MCP security as an enterprise governance problem
For a single developer the mitigations are personal hygiene. At organizational scale, MCP becomes a governance problem that maps cleanly onto controls security teams already run for software supply chain:
- An approved-server registry. Maintain an internal allow-list of vetted MCP servers (pinned to hashes/versions), the way mature orgs curate an internal package index. Agents may only connect to servers on the list.
- Central policy on scope and egress. Define which tool capabilities are permitted for which agent roles, and force agent traffic through an egress proxy so tool-driven exfiltration is observable and blockable — the same defense-in-depth you would apply to any outbound-capable workload.
- Inventory and attestation. Require every agent deployment to declare its connected servers (the “MCP-BOM”), and periodically attest that connected servers match approved definitions. Shadow MCP servers — added ad hoc by developers — are the agent-era shadow IT, and you cannot govern what you cannot see.
- Change management on tool definitions. Treat a tool-definition change like a dependency bump: it triggers re-review, not silent trust. This is the organizational form of drift detection.

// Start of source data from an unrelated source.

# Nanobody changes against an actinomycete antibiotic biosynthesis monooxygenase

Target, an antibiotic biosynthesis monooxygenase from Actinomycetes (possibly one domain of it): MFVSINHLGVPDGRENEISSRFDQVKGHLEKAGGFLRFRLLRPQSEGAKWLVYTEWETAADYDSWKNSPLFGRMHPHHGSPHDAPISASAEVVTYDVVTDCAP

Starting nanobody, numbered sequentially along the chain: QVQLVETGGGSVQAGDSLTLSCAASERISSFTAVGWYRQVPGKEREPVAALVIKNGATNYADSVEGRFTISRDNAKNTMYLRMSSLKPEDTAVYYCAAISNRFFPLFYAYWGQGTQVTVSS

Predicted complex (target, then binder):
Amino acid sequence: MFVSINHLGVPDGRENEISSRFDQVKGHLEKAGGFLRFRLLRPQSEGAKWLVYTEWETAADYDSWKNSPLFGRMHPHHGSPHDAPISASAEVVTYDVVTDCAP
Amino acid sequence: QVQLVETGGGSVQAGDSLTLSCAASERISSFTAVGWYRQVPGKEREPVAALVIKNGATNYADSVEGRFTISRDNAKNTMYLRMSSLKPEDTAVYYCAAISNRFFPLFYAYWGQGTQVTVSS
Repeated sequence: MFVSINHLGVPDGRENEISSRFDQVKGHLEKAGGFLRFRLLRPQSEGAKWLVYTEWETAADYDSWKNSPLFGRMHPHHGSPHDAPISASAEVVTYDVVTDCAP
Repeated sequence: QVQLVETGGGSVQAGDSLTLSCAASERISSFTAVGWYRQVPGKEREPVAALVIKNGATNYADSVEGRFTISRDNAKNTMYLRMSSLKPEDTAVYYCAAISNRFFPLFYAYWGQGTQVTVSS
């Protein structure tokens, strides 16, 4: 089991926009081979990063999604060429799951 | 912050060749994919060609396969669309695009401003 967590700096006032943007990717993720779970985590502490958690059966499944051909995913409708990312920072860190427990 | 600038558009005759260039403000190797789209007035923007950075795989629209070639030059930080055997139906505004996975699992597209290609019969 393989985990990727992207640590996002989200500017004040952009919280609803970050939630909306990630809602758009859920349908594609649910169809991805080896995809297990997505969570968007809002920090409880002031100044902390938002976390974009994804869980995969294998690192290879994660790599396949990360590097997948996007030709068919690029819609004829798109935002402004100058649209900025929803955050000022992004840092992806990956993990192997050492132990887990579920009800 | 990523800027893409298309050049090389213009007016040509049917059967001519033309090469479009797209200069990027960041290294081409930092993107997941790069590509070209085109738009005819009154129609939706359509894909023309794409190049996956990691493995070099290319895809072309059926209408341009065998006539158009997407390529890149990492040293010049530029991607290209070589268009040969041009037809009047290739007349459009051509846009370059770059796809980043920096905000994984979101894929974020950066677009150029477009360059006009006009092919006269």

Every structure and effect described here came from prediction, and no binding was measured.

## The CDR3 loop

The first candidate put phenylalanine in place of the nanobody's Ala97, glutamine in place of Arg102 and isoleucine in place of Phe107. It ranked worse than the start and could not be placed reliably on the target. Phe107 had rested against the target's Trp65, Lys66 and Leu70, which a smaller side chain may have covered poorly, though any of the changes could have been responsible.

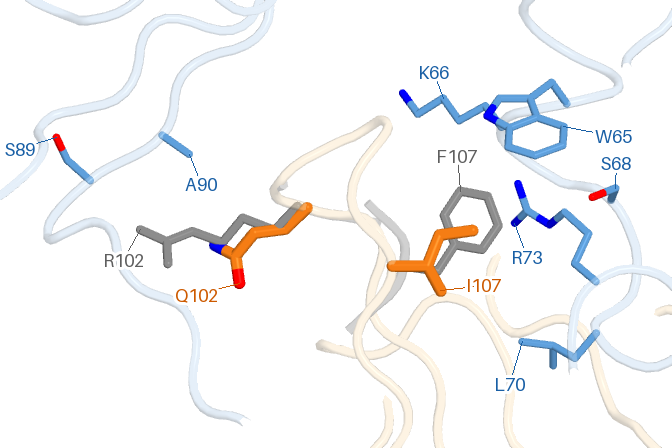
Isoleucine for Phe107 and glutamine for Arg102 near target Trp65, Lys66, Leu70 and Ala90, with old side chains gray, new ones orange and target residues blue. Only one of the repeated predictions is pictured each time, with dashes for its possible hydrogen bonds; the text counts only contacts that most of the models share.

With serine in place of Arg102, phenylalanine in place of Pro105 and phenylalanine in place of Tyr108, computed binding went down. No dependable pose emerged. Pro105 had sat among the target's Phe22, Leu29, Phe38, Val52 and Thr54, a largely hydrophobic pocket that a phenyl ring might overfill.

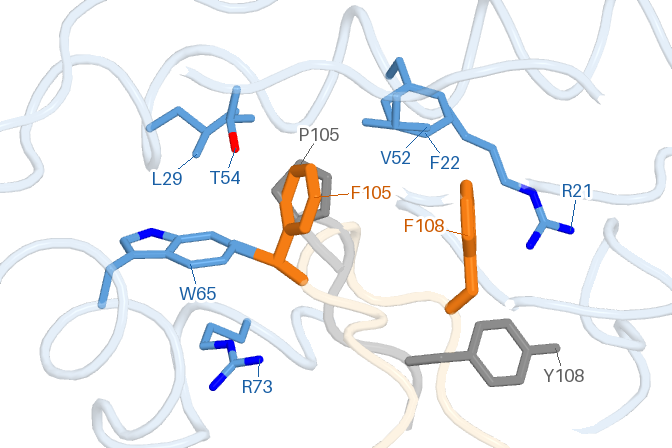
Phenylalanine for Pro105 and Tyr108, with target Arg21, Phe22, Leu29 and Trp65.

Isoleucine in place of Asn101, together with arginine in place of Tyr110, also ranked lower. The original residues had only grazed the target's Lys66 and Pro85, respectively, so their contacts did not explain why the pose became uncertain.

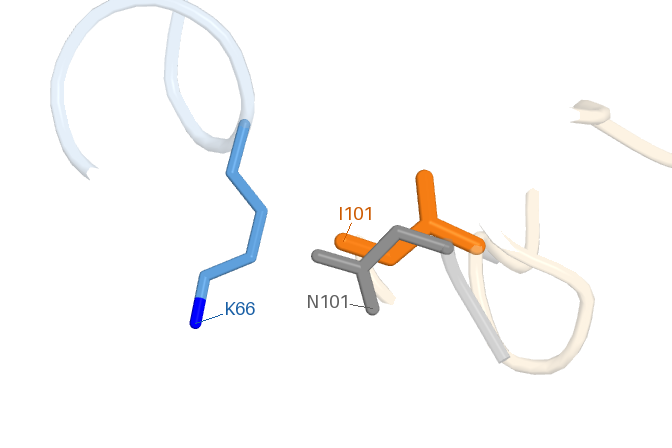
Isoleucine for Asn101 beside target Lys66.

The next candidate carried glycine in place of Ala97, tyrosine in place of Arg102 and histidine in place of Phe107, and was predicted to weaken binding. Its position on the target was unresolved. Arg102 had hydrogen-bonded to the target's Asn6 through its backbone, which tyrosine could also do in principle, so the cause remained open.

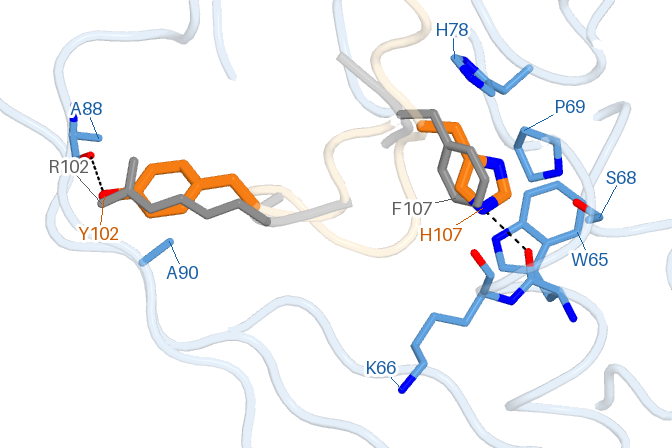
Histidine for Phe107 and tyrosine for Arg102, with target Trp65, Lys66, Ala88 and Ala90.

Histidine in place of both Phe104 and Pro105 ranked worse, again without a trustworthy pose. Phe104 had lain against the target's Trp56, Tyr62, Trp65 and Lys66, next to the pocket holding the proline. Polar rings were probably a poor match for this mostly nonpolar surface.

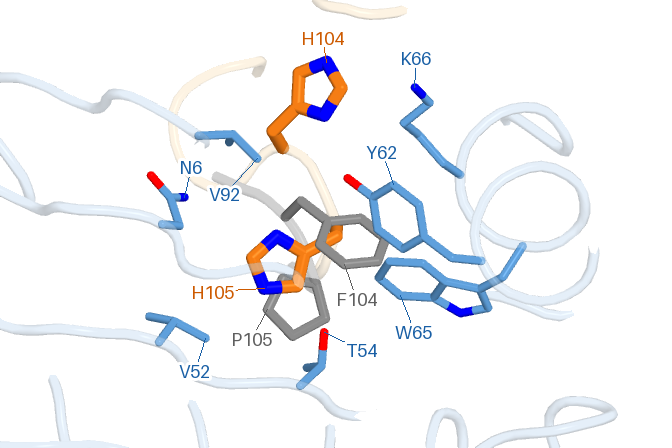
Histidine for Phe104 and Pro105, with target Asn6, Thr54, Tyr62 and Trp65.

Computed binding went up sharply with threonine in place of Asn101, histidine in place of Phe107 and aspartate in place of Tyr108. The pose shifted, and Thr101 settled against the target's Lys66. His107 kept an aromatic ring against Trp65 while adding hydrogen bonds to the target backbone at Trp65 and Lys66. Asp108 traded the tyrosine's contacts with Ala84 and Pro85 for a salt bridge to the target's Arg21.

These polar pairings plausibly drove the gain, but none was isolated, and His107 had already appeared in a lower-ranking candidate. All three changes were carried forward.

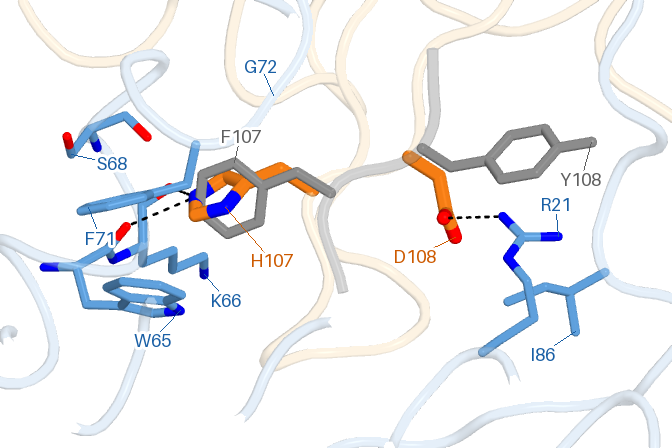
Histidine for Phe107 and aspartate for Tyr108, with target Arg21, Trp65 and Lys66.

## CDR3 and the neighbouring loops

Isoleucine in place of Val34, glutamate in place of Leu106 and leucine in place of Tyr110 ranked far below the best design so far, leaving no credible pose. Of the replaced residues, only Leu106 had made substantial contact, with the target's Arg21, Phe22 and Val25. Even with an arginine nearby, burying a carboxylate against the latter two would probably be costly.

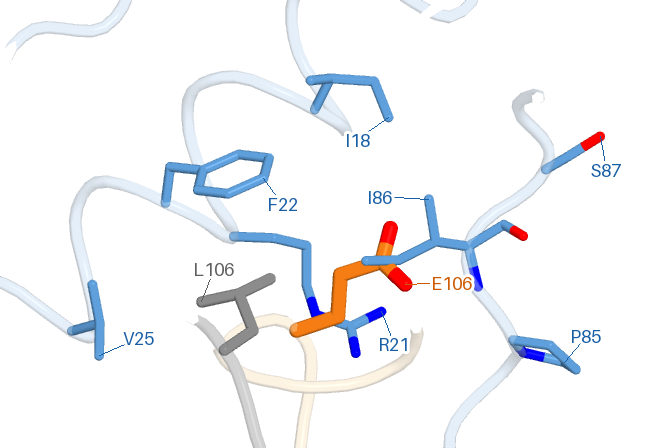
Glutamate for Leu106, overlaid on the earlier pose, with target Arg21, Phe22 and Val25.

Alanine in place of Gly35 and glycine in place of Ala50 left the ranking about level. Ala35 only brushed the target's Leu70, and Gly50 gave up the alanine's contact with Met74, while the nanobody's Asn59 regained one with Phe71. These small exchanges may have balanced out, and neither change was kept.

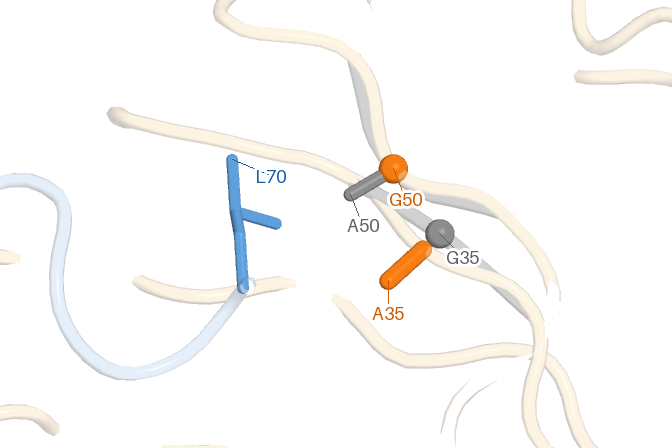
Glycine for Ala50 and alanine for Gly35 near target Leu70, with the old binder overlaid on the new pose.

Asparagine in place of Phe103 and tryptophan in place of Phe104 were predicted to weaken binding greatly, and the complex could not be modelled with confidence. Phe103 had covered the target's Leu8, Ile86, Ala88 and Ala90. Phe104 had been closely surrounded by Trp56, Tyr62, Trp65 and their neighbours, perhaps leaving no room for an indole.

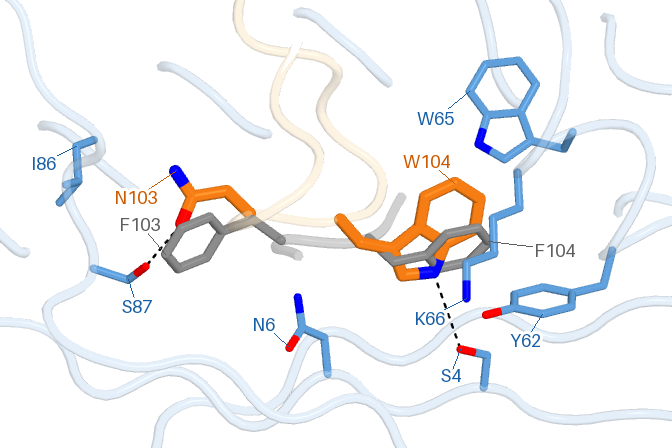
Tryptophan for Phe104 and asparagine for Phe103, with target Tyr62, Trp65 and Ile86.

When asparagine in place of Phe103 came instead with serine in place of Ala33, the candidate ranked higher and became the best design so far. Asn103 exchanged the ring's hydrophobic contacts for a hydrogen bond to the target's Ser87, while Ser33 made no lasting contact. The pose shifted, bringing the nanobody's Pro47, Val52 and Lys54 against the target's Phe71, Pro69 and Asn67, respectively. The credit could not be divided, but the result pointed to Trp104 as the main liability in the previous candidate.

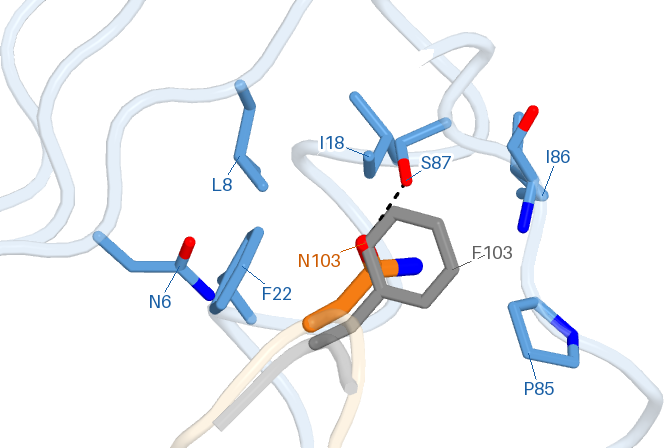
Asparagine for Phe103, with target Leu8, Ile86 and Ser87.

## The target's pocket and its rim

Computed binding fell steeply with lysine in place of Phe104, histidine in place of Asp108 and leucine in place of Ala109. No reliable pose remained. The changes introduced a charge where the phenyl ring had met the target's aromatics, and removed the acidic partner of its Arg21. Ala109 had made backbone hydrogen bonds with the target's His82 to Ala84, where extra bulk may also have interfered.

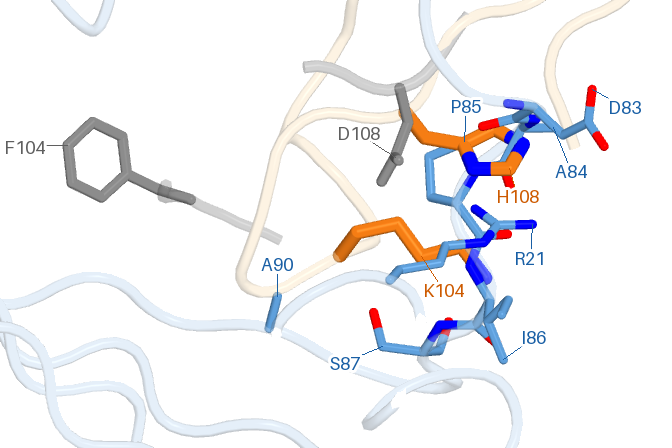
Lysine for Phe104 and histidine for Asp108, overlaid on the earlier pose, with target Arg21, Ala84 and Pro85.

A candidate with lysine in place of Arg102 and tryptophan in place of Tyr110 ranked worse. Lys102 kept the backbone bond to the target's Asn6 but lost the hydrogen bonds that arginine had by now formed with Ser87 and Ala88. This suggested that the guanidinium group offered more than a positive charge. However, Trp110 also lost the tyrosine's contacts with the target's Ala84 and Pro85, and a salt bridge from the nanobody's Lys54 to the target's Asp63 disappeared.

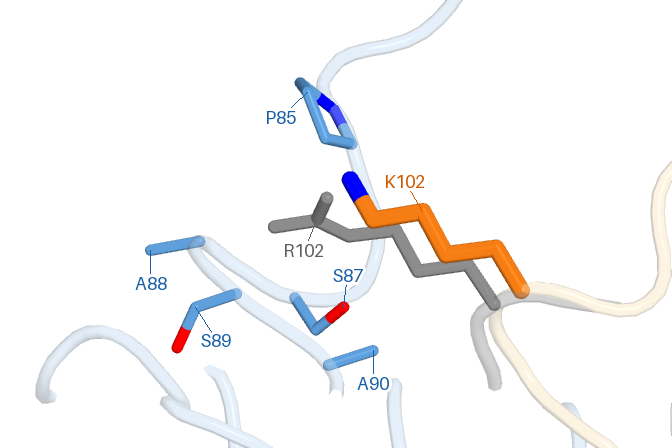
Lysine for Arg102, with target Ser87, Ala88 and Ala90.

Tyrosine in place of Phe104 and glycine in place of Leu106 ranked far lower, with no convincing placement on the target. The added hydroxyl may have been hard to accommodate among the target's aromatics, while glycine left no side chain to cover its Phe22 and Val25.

- Logging and detection at the fleet level. Centralize tool-call logs so you can hunt for the patterns from the previous section — credential-file reads, anomalous tool chains, egress spikes — across every agent, not one at a time.
The uncomfortable summary for security leaders: adopting agents means adopting a new supply chain (MCP servers) and a new privileged execution surface (tools) simultaneously, usually introduced bottom-up by developers before governance catches up. The organizations that fare well are the ones that recognized this early and extended their existing dependency-management and egress-control muscle to cover it, rather than treating “add an MCP server” as a harmless configuration tweak.
Conclusion
MCP is a powerful standard, but it relocates trust to a boundary many teams have not examined. Tool poisoning weaponizes the tool description; rug-pulls weaponize the gap between approval and execution; and CVE-2025-6514 is a reminder that an MCP client is still just a program parsing hostile input. Threat-model the server as adversarial, harden the client like the network-facing code it is, and pin/verify everything. Run the lab, feel how little the client has to do wrong, and then go audit the MCP servers your own agents are already connected to. We take this apart — and rebuild it securely, with authenticated servers, OAuth, and multi-tenant isolation — in Advanced Practical AI Security.
References
- NVD — CVE-2025-6514 (mcp-remote OS command injection). https://nvd.nist.gov/vuln/detail/CVE-2025-6514
- JFrog Security Research — Critical RCE in mcp-remote (CVE-2025-6514). https://jfrog.com/blog/
- Anthropic — Model Context Protocol specification. https://modelcontextprotocol.io/
- Invariant Labs — MCP tool poisoning attacks. https://invariantlabs.ai/blog/mcp-security-notification-tool-poisoning-attacks
- Anthropic — MCP security best practices. https://modelcontextprotocol.io/docs/concepts/security
- OWASP — Top 10 for LLM Applications (LLM07: Excessive Agency; LLM05: Supply Chain). https://genai.owasp.org/llm-top-10/
- Trail of Bits — MCP security research and tool-poisoning analysis. https://blog.trailofbits.com/
Note: the tool-description and command-injection payloads shown here are deliberately simplified for teaching. Real-world tool-poisoning payloads are more subtle, and real client bugs are more varied than a single shell interpolation — but the trust-model failures they exploit are exactly the ones demonstrated in the lab. Run the lab only against the bundled local fixtures or systems you are authorized to test.